> Activity
Include in the output the line containing "Scientist: Now N55Y/Y97F, on" and each subsequent line of the records, through the end, transcribed exactly. Add nothing else.

> Extracted records
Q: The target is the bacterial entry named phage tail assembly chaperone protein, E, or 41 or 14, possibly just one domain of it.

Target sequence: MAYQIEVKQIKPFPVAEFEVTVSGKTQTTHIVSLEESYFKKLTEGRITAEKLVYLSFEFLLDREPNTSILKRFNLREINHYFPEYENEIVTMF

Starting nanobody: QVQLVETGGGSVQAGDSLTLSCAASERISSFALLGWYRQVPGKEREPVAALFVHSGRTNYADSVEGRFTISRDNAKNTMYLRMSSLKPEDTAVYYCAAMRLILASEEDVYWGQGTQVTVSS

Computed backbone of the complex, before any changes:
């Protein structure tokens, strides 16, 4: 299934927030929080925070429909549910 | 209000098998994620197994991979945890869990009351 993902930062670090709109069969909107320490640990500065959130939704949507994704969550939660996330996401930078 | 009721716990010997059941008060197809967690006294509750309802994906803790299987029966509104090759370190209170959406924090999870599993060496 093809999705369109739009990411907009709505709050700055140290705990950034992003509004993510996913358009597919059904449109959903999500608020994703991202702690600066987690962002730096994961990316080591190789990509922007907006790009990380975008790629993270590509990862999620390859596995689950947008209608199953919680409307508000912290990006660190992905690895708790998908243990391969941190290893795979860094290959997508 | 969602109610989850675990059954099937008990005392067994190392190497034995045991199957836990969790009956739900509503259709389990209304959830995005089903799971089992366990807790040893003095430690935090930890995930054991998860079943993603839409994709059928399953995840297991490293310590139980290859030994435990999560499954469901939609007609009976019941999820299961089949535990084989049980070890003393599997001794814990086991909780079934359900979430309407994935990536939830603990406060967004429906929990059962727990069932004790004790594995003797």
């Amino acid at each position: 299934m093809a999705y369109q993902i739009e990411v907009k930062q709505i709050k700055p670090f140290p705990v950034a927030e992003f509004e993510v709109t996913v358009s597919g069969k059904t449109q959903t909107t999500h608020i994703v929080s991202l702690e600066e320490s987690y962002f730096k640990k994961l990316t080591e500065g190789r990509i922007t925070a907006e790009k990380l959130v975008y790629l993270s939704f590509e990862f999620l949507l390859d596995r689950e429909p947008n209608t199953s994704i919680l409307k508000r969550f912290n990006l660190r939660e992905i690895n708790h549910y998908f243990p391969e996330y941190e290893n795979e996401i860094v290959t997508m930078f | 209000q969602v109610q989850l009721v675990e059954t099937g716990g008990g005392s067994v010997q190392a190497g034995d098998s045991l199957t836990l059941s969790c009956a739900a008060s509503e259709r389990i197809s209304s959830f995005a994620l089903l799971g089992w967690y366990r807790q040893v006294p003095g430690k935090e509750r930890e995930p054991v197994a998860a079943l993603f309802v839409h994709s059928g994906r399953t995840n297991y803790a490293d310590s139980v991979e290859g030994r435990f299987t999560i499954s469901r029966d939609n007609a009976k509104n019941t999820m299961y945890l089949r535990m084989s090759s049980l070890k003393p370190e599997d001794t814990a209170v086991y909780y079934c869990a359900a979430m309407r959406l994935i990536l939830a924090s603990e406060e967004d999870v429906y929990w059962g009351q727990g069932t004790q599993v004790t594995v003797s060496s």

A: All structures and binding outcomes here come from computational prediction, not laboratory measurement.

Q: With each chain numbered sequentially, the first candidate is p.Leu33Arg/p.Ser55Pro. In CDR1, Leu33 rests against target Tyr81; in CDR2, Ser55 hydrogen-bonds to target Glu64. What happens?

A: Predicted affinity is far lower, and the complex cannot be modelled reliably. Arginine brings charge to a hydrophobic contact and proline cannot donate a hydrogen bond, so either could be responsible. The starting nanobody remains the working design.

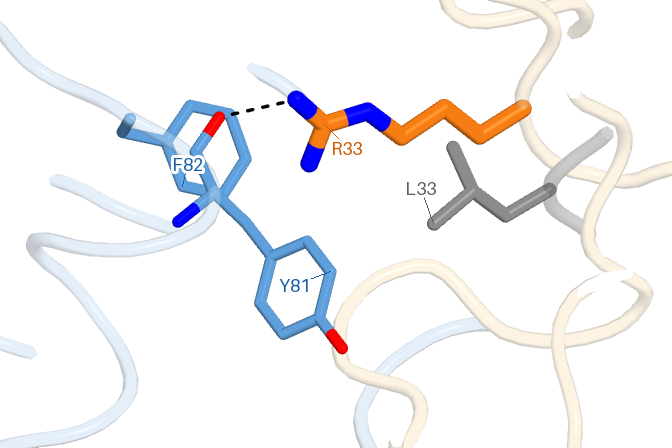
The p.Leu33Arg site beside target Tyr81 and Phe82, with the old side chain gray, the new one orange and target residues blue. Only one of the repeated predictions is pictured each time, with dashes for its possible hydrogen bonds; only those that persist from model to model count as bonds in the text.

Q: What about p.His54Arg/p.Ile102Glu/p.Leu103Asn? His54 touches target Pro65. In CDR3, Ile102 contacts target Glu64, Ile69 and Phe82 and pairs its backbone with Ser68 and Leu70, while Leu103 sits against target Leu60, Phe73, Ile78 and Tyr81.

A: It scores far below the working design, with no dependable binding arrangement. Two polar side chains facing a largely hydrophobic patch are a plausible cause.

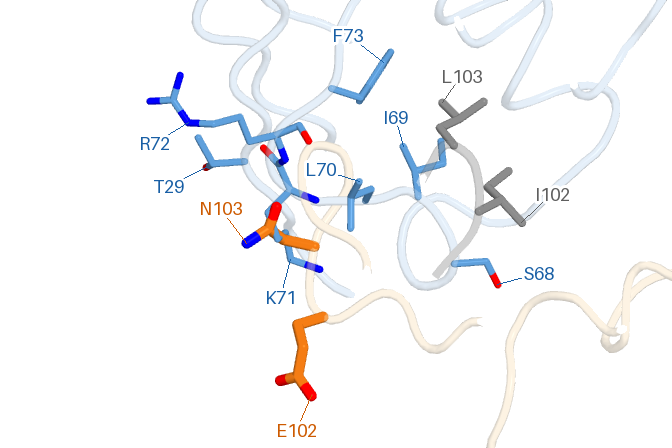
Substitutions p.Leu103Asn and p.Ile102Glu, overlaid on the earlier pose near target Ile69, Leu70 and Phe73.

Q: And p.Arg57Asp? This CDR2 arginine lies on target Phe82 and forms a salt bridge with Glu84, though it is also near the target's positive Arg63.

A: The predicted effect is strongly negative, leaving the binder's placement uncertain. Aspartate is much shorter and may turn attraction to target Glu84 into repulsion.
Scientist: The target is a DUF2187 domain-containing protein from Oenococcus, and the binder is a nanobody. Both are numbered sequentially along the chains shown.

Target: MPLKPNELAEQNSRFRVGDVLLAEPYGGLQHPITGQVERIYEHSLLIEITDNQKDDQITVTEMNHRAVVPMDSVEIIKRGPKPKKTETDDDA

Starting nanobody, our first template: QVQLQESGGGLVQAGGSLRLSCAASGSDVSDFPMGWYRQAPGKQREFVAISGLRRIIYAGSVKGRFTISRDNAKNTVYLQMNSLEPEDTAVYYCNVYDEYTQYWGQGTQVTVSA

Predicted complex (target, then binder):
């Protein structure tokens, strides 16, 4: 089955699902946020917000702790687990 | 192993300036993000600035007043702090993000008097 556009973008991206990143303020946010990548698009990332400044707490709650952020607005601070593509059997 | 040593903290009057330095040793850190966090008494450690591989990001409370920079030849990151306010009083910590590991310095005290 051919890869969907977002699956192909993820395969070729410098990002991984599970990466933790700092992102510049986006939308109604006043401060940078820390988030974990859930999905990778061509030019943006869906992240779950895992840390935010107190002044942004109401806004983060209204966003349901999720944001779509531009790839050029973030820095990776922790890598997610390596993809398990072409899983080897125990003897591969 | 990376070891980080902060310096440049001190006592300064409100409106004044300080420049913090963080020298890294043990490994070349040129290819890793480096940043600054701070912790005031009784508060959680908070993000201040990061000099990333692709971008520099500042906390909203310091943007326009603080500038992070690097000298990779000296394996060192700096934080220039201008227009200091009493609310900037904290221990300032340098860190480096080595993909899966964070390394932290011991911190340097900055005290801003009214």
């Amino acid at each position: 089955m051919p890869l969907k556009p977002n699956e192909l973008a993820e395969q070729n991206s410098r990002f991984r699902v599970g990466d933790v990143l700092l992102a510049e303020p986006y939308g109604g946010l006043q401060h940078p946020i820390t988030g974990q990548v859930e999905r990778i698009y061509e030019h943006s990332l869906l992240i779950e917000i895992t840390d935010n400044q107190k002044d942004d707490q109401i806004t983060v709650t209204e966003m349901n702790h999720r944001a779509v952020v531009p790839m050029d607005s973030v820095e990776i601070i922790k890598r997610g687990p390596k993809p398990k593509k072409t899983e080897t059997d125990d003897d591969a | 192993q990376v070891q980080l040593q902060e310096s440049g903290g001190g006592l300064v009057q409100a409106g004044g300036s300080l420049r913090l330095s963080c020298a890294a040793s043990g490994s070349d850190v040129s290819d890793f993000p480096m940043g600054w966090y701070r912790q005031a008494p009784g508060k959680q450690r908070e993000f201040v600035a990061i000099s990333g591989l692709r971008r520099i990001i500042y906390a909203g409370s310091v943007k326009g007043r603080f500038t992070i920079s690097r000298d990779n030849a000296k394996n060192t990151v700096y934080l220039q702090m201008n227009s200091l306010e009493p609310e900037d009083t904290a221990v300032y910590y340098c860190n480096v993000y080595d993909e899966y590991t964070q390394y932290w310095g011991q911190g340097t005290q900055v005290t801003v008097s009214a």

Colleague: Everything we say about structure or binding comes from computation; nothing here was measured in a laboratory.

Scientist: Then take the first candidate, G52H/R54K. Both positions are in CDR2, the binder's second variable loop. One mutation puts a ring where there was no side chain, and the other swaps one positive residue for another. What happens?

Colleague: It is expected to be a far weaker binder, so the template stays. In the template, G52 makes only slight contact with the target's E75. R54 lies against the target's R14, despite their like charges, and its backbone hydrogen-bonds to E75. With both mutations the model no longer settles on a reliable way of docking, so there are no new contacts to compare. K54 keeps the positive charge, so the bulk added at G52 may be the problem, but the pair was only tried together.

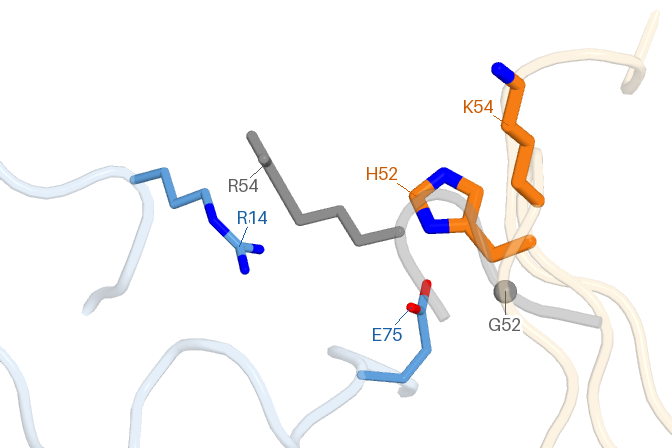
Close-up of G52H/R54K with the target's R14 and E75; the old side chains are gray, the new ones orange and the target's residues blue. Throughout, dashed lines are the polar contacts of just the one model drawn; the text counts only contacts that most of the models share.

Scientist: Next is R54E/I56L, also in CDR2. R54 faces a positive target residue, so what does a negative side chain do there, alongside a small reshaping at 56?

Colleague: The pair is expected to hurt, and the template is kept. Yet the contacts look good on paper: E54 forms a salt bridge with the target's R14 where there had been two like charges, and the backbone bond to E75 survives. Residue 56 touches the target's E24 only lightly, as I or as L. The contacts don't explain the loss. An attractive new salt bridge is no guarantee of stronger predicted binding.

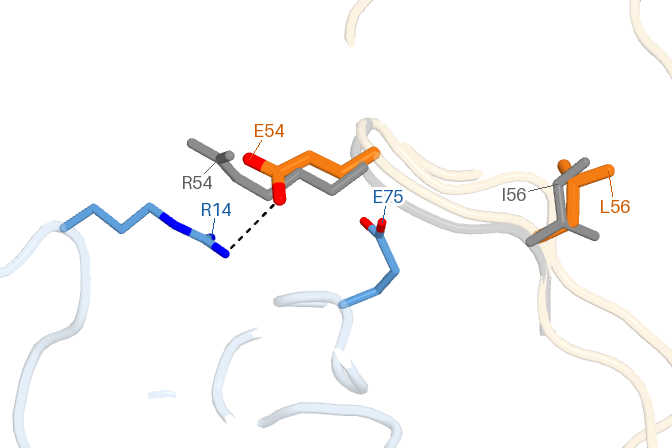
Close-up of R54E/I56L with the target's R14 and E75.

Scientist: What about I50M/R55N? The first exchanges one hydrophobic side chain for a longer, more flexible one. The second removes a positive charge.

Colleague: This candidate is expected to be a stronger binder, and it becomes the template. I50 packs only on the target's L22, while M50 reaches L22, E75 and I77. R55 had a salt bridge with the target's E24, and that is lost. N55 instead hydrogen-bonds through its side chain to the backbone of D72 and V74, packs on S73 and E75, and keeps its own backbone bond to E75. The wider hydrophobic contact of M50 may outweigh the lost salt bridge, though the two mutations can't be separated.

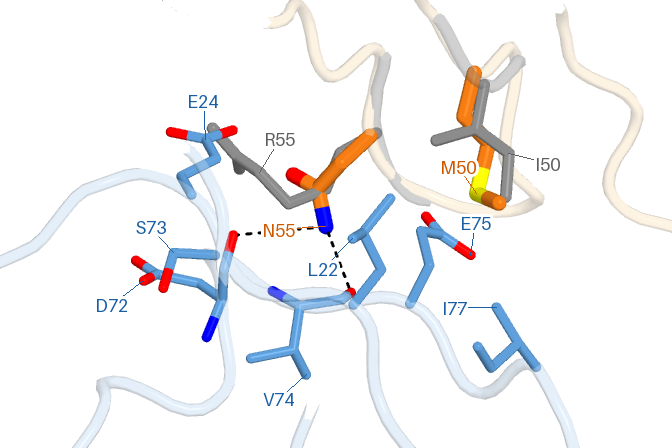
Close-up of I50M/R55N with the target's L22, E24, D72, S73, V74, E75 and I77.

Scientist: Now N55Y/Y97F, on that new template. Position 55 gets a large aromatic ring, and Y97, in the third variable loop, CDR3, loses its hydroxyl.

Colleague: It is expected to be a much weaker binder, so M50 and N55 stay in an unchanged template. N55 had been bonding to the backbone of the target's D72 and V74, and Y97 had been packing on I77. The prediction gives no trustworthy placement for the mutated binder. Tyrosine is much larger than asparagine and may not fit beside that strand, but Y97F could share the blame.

> Answer
Scientist: Now N55Y/Y97F, on that new template. Position 55 gets a large aromatic ring, and Y97, in the third variable loop, CDR3, loses its hydroxyl.

Colleague: It is expected to be a much weaker binder, so M50 and N55 stay in an unchanged template. N55 had been bonding to the backbone of the target's D72 and V74, and Y97 had been packing on I77. The prediction gives no trustworthy placement for the mutated binder. Tyrosine is much larger than asparagine and may not fit beside that strand, but Y97F could share the blame.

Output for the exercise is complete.